In the entries that follow, the lines from the line containing "Close-up of VH Ile55→Met" up to and including the line containing "Close-up of VH Arg50→Val" must be copied exactly, with pictures omitted.

**** Provided information

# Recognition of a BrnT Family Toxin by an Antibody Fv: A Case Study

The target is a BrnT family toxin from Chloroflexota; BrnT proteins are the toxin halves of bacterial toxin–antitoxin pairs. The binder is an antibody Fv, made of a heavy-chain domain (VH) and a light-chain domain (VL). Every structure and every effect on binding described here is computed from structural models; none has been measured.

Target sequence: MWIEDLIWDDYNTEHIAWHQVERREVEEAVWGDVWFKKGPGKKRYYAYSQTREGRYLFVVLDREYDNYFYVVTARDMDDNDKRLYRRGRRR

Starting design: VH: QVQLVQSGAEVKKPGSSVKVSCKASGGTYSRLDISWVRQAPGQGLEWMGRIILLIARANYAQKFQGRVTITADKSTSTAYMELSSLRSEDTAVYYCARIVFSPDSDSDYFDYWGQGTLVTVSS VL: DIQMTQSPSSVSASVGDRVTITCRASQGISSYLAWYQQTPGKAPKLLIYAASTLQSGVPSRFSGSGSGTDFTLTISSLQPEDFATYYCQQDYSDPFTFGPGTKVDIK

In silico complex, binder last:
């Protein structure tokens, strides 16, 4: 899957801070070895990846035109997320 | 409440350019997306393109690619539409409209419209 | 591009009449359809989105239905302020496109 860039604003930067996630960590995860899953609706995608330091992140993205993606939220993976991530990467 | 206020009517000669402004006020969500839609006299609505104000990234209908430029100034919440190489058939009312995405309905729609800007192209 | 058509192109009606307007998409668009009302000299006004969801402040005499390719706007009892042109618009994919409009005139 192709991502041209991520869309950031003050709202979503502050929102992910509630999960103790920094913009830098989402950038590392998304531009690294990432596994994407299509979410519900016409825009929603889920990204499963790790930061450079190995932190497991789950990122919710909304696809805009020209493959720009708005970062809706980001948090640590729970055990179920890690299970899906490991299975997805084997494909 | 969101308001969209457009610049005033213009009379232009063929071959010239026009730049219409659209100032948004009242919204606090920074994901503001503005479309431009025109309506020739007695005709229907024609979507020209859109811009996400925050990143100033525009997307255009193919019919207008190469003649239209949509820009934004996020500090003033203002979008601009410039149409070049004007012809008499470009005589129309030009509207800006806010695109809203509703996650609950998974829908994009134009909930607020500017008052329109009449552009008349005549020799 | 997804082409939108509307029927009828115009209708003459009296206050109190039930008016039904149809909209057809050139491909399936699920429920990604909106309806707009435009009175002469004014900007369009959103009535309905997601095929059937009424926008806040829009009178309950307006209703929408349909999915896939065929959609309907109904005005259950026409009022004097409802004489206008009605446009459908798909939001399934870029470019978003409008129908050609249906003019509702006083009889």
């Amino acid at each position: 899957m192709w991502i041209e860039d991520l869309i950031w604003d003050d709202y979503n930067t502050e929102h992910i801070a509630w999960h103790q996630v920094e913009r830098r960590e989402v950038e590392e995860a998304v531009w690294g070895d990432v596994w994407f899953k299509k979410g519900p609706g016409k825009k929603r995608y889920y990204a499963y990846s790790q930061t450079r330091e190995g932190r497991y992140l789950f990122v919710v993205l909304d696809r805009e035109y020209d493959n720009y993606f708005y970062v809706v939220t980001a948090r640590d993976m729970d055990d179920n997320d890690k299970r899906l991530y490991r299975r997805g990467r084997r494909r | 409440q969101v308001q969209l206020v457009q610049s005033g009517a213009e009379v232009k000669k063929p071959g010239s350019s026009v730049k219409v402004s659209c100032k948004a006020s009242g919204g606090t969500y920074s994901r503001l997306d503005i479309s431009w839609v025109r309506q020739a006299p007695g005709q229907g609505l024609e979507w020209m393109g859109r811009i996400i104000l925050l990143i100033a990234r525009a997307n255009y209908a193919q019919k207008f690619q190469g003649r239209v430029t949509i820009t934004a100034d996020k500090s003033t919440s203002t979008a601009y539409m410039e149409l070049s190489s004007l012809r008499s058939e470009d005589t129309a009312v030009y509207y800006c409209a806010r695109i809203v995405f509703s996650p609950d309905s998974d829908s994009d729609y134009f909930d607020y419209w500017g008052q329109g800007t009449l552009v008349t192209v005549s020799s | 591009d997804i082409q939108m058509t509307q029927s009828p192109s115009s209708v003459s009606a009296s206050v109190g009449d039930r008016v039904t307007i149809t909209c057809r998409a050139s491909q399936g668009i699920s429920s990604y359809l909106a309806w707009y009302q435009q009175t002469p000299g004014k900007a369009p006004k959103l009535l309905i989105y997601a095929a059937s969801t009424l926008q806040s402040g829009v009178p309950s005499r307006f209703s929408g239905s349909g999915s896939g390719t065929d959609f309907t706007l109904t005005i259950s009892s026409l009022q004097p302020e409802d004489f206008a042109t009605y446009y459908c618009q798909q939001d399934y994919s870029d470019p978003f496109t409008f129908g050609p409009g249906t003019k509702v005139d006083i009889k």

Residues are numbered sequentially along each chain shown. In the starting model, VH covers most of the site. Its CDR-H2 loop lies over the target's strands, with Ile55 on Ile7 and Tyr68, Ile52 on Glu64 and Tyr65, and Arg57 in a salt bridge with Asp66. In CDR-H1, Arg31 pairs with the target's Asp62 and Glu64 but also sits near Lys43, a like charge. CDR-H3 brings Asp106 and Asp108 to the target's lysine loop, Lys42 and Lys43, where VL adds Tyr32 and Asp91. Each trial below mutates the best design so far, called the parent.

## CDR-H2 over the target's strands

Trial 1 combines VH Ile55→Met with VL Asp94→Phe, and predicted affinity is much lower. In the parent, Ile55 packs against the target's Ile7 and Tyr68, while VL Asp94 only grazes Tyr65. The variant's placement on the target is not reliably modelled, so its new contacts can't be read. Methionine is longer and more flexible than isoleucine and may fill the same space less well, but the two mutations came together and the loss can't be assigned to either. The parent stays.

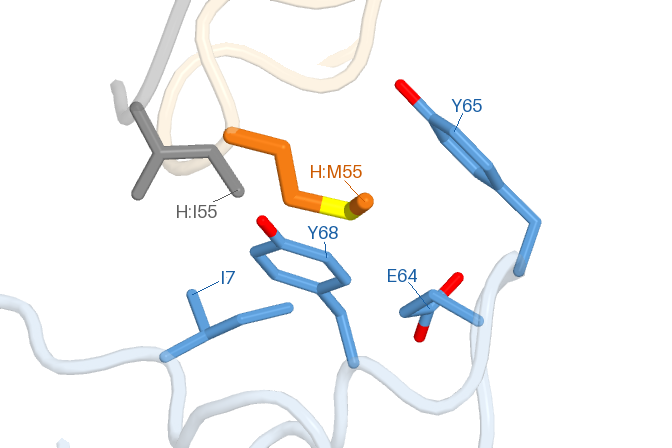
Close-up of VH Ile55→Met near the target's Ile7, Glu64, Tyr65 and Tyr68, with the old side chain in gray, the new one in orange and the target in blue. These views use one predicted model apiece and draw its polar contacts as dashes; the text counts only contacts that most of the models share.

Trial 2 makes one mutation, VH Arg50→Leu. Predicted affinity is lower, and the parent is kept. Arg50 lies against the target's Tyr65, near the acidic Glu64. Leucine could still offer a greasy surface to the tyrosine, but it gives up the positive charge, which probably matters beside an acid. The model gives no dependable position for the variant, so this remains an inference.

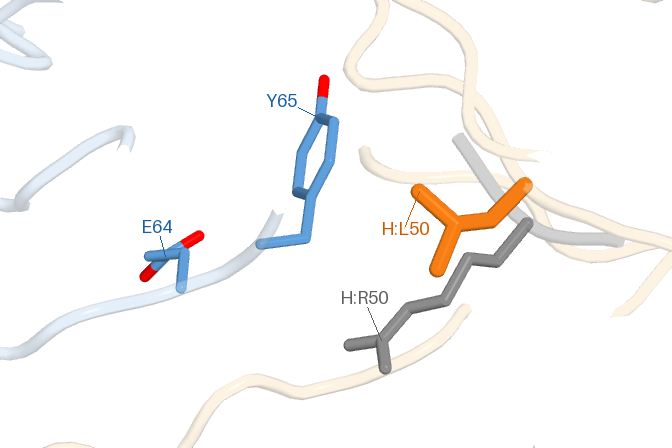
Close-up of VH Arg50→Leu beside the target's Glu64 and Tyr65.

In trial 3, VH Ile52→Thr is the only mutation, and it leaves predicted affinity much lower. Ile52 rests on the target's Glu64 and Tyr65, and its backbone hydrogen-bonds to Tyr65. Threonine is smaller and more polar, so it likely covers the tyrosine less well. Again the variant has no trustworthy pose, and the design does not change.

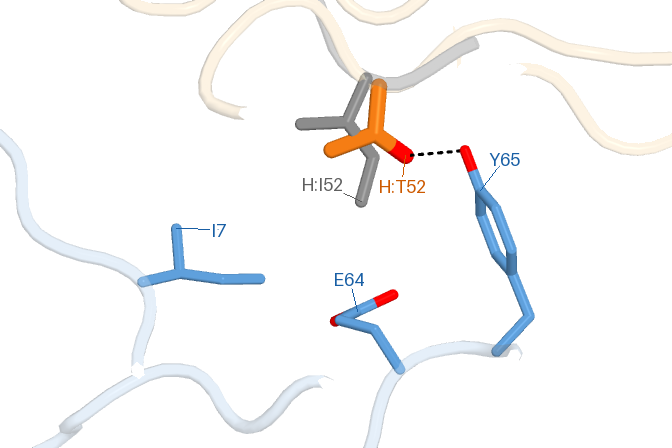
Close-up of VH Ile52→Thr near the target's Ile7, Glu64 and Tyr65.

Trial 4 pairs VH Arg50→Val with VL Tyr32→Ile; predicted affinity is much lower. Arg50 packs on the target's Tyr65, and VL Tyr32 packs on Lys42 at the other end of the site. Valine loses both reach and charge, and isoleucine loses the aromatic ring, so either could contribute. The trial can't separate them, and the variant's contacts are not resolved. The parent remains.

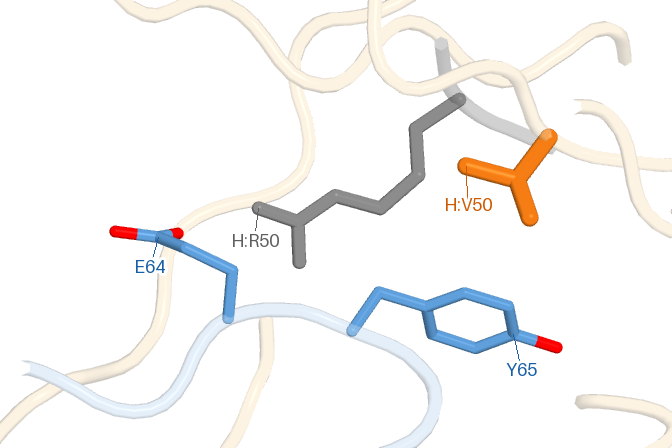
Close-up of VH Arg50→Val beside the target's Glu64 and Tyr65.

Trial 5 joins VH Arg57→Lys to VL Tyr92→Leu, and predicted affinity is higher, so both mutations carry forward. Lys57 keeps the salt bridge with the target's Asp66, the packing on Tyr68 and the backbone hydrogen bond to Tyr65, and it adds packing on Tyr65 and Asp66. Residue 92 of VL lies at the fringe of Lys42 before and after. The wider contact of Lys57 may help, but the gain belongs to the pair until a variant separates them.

********

## Solution to this problem:
Close-up of VH Ile55→Met near the target's Ile7, Glu64, Tyr65 and Tyr68, with the old side chain in gray, the new one in orange and the target in blue. These views use one predicted model apiece and draw its polar contacts as dashes; the text counts only contacts that most of the models share.

Trial 2 makes one mutation, VH Arg50→Leu. Predicted affinity is lower, and the parent is kept. Arg50 lies against the target's Tyr65, near the acidic Glu64. Leucine could still offer a greasy surface to the tyrosine, but it gives up the positive charge, which probably matters beside an acid. The model gives no dependable position for the variant, so this remains an inference.

Close-up of VH Arg50→Leu beside the target's Glu64 and Tyr65.

In trial 3, VH Ile52→Thr is the only mutation, and it leaves predicted affinity much lower. Ile52 rests on the target's Glu64 and Tyr65, and its backbone hydrogen-bonds to Tyr65. Threonine is smaller and more polar, so it likely covers the tyrosine less well. Again the variant has no trustworthy pose, and the design does not change.

Close-up of VH Ile52→Thr near the target's Ile7, Glu64 and Tyr65.

Trial 4 pairs VH Arg50→Val with VL Tyr32→Ile; predicted affinity is much lower. Arg50 packs on the target's Tyr65, and VL Tyr32 packs on Lys42 at the other end of the site. Valine loses both reach and charge, and isoleucine loses the aromatic ring, so either could contribute. The trial can't separate them, and the variant's contacts are not resolved. The parent remains.

Close-up of VH Arg50→Val beside the target's Glu64 and Tyr65.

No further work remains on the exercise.